_The data_:
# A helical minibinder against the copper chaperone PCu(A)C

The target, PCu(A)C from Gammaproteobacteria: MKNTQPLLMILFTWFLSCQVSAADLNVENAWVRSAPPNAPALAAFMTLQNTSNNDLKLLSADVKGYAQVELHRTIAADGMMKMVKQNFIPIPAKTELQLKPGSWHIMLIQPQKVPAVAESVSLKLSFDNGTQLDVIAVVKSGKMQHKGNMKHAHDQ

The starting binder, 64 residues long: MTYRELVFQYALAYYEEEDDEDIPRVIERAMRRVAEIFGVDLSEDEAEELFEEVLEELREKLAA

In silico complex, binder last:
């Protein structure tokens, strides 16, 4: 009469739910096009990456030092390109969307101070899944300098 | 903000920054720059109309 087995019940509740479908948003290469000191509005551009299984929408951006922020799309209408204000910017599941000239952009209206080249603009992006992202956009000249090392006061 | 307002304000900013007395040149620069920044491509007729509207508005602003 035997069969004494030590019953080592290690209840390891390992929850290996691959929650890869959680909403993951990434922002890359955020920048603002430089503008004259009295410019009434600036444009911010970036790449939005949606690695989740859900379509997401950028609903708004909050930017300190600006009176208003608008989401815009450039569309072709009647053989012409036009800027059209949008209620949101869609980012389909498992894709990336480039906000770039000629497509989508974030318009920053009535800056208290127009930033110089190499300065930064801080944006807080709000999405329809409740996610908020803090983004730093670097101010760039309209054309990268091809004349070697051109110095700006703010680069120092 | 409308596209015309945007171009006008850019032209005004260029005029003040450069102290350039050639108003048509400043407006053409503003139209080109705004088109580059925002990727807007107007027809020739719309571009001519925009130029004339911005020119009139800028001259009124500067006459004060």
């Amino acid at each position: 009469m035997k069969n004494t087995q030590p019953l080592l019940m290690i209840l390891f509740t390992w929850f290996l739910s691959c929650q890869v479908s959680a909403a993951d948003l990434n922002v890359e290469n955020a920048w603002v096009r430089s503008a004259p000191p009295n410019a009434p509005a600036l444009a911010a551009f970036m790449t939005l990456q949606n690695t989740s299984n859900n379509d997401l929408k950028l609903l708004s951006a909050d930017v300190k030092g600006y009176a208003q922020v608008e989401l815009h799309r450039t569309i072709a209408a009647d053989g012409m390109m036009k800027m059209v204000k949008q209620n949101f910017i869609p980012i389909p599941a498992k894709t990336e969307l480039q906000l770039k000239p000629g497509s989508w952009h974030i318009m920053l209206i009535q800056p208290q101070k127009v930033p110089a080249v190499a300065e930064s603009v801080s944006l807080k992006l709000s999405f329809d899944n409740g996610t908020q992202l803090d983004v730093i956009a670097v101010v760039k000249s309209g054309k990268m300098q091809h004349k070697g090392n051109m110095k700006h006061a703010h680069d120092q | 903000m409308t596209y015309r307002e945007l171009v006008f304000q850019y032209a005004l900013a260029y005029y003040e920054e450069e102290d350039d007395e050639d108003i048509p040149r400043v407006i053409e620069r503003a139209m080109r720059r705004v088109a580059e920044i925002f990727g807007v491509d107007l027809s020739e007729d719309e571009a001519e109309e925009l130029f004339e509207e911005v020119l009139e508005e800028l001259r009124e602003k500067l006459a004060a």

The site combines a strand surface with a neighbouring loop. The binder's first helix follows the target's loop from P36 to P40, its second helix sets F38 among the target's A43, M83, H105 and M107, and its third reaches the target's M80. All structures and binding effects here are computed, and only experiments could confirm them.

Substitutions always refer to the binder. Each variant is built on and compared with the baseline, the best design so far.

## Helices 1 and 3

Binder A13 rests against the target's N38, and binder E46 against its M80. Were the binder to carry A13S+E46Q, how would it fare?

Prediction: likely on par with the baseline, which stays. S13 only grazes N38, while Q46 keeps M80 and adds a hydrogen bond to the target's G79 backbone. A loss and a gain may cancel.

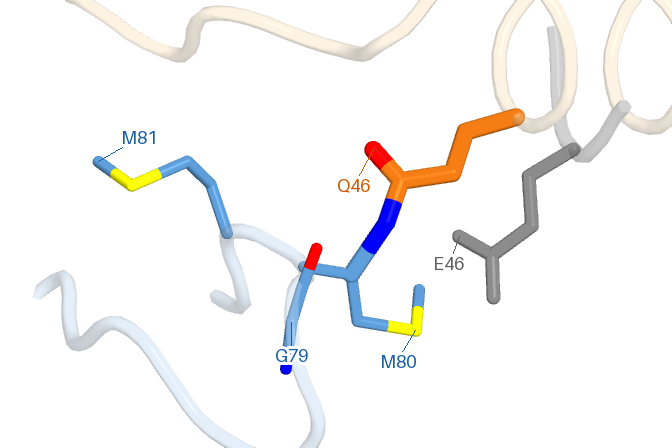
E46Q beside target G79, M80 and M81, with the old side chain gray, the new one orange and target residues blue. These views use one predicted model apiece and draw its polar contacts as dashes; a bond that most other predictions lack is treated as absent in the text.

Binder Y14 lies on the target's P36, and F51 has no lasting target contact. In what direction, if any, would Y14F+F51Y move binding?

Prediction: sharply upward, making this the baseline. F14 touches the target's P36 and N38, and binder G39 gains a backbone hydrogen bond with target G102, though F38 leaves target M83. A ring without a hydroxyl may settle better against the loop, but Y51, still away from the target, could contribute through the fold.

_Exercise objective_: Extract every line containing the string "would" from the data above.

_Answer section_:
Binder A13 rests against the target's N38, and binder E46 against its M80. Were the binder to carry A13S+E46Q, how would it fare?
Binder Y14 lies on the target's P36, and F51 has no lasting target contact. In what direction, if any, would Y14F+F51Y move binding?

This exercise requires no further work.